#### WHAT IS BEING ASKED
For every line in the data below that contains "QVQLVESGGGLVQPGRSLRLSCAASGYKDGFKFFAWYRQAPGKQRELVASILEDIFYYYADSVKGRFTISRDNGKNTVYLQMNSLKPEDTAVYYCNVGNRKYWGQGTQVTVSS", copy the line.

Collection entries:
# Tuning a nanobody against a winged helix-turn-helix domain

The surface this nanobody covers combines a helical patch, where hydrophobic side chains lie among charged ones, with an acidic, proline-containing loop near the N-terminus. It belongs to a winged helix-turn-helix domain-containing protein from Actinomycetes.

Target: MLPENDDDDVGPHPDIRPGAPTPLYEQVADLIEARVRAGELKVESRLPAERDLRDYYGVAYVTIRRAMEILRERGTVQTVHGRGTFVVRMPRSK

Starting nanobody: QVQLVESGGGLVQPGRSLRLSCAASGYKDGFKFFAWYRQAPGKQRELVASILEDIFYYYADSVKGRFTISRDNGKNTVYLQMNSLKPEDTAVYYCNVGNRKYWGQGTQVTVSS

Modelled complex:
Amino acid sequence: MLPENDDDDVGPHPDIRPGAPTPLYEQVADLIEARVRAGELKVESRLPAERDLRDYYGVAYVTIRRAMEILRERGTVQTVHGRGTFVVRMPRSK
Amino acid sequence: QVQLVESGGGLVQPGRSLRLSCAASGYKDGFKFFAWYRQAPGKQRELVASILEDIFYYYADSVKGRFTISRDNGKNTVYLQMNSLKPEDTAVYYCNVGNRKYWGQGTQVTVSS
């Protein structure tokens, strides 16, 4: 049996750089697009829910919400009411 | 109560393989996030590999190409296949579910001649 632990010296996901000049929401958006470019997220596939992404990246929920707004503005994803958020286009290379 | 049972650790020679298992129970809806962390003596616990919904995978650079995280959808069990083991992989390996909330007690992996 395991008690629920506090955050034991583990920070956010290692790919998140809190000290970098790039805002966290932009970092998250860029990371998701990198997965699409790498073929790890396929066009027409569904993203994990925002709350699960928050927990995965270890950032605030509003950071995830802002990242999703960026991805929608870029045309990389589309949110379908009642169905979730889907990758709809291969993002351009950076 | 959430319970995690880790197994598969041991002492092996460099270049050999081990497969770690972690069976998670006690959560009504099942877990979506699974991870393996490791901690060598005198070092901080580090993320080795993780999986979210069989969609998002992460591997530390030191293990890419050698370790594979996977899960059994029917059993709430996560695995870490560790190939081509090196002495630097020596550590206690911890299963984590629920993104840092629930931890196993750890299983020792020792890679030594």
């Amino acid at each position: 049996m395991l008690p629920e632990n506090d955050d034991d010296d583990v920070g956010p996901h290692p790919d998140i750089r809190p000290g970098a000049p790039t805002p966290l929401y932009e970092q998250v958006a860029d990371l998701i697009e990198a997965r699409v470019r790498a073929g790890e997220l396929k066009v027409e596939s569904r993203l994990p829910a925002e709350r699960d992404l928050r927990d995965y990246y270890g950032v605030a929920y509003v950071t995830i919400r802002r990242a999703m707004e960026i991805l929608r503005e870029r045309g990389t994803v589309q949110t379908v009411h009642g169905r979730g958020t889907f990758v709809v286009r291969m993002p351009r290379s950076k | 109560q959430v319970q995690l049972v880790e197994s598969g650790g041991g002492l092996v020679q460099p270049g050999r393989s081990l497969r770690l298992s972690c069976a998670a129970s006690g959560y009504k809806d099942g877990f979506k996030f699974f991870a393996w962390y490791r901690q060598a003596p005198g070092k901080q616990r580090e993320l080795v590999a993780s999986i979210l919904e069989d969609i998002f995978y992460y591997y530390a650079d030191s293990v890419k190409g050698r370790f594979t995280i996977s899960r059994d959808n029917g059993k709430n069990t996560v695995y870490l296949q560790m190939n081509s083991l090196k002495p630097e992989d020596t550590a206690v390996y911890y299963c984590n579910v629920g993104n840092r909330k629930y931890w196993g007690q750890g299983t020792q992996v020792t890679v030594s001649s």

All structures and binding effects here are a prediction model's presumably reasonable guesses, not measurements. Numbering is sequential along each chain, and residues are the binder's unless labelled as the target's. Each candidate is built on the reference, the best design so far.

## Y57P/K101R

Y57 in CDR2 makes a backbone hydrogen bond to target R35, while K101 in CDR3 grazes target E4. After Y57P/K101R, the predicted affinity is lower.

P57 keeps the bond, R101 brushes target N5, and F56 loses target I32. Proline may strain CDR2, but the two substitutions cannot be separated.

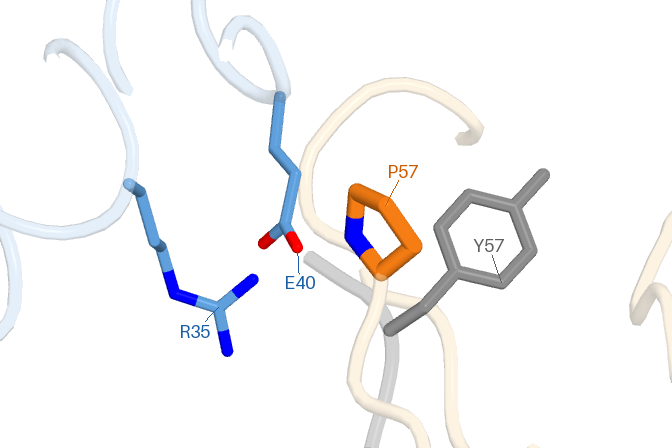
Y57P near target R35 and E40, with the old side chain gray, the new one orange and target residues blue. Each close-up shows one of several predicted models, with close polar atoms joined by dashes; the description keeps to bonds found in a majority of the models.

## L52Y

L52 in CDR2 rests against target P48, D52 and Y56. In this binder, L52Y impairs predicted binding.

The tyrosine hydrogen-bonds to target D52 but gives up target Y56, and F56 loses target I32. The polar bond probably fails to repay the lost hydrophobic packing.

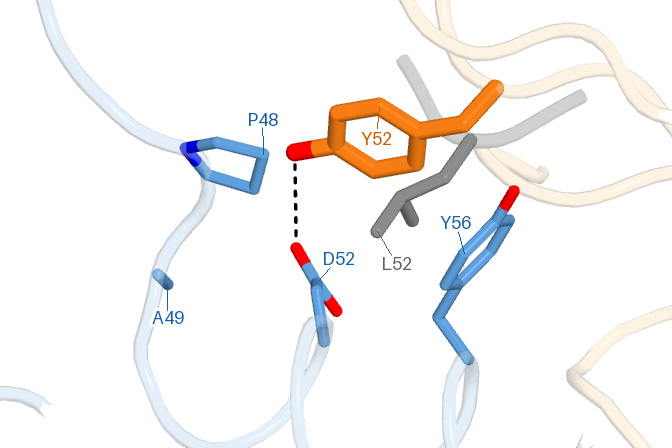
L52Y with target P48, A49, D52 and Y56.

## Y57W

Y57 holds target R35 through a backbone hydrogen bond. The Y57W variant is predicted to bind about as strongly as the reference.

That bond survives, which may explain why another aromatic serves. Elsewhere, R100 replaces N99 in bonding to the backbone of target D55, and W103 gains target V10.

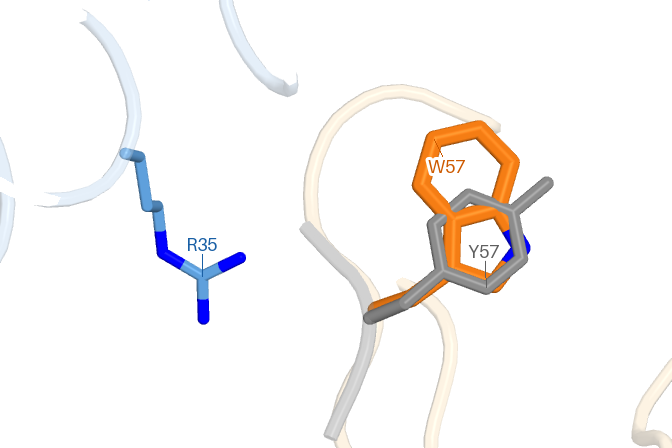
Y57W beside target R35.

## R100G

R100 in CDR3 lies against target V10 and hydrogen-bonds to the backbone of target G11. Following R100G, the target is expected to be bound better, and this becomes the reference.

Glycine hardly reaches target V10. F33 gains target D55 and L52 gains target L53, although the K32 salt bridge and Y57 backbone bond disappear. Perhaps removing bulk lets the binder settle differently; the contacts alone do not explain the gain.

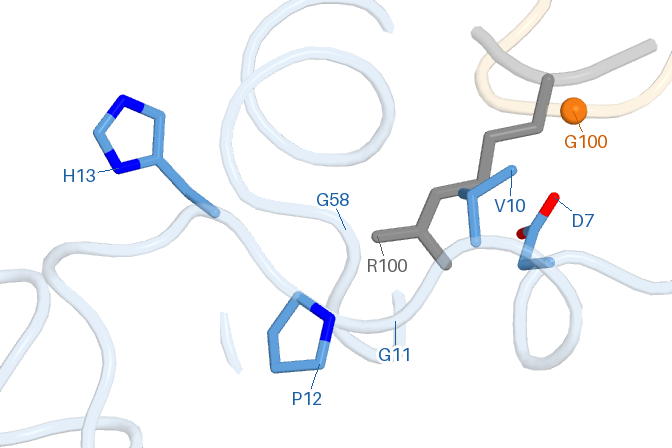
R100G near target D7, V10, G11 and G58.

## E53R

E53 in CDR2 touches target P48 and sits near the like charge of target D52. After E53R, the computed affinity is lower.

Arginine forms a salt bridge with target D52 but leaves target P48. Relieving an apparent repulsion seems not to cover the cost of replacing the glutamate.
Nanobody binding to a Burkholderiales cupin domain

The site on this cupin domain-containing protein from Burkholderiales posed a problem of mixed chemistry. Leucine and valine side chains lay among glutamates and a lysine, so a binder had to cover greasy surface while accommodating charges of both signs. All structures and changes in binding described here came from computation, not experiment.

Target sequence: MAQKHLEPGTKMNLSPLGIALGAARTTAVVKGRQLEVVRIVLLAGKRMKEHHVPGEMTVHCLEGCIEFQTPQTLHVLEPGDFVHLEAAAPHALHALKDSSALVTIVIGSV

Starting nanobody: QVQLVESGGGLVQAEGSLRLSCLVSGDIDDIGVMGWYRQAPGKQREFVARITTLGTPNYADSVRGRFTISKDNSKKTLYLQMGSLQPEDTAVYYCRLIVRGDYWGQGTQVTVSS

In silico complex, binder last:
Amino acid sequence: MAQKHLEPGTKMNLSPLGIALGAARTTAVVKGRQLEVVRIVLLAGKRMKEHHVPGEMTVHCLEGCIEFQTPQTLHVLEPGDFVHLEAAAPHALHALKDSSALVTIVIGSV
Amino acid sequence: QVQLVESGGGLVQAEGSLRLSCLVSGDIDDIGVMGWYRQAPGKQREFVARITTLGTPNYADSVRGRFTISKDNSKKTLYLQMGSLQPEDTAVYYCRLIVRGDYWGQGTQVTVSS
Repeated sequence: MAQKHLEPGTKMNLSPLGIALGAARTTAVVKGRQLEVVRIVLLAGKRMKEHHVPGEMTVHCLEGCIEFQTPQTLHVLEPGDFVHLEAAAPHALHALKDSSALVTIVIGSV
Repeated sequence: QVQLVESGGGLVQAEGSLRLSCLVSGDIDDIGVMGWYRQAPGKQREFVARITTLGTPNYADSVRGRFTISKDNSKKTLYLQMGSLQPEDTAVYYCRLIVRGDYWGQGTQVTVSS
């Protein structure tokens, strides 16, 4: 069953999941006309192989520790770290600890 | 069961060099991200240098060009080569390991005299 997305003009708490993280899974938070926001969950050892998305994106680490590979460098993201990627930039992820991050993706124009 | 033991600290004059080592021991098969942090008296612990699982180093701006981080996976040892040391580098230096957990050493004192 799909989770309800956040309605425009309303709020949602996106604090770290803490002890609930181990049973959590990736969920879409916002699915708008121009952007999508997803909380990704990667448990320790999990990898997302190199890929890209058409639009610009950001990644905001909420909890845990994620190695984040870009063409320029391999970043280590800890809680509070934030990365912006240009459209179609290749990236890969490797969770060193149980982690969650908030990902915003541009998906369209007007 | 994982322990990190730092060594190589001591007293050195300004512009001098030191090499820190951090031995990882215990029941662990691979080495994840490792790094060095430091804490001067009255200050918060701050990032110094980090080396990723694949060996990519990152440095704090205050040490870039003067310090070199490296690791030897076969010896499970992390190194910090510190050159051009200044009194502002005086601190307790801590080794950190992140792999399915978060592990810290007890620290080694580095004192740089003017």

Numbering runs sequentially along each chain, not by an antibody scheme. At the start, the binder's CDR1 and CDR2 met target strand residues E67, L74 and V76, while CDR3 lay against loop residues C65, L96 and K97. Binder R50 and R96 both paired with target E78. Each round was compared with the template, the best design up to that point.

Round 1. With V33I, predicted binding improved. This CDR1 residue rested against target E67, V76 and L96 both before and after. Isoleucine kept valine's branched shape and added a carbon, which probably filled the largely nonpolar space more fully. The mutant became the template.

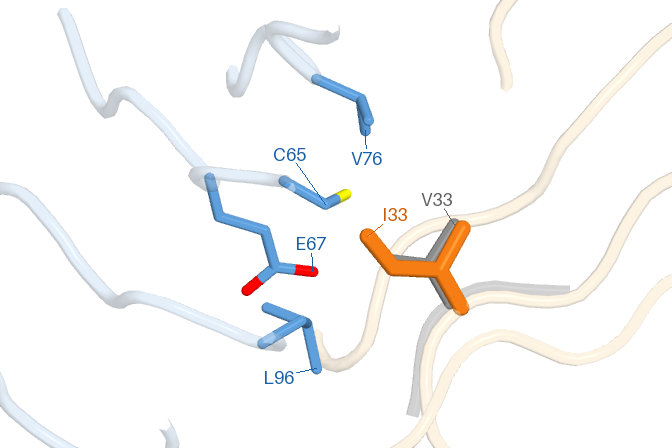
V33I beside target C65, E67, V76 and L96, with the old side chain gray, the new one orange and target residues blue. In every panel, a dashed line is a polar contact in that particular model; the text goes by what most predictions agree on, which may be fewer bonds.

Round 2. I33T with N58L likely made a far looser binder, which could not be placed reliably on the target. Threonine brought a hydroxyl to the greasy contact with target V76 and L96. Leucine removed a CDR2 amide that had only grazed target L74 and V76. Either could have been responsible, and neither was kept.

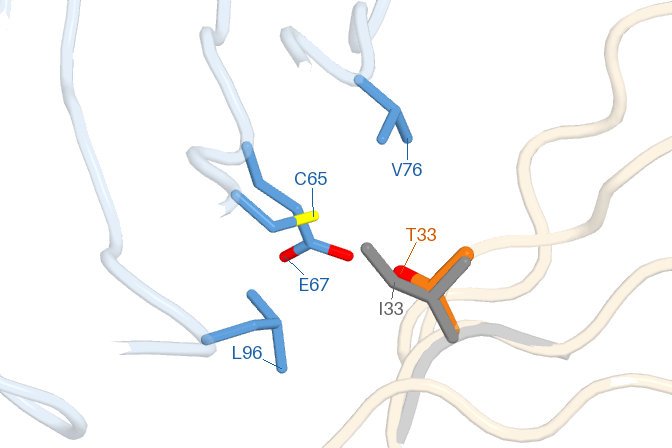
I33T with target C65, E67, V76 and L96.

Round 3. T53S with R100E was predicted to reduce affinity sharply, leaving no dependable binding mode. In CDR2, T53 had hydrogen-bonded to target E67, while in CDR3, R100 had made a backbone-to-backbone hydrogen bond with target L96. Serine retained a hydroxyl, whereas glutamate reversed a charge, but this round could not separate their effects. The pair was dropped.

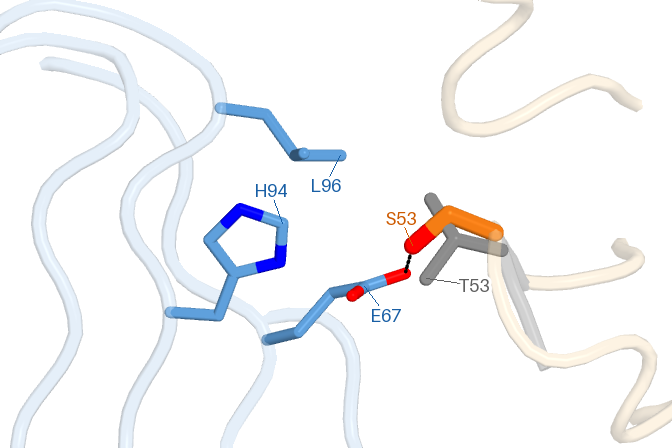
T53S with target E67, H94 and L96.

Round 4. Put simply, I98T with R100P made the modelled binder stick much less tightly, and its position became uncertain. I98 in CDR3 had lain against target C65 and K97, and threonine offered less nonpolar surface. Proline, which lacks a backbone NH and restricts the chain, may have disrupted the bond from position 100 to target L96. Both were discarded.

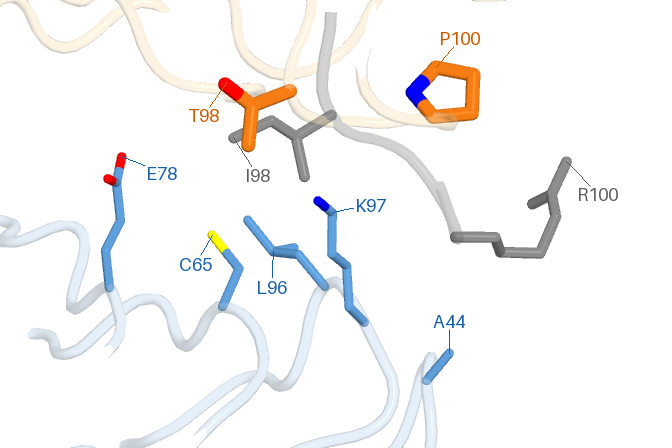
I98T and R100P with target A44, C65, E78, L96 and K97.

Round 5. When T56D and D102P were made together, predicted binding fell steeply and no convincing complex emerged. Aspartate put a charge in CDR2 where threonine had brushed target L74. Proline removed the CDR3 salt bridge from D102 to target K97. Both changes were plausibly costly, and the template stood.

#### RESULT
Starting nanobody: QVQLVESGGGLVQPGRSLRLSCAASGYKDGFKFFAWYRQAPGKQRELVASILEDIFYYYADSVKGRFTISRDNGKNTVYLQMNSLKPEDTAVYYCNVGNRKYWGQGTQVTVSS
Amino acid sequence: QVQLVESGGGLVQPGRSLRLSCAASGYKDGFKFFAWYRQAPGKQRELVASILEDIFYYYADSVKGRFTISRDNGKNTVYLQMNSLKPEDTAVYYCNVGNRKYWGQGTQVTVSS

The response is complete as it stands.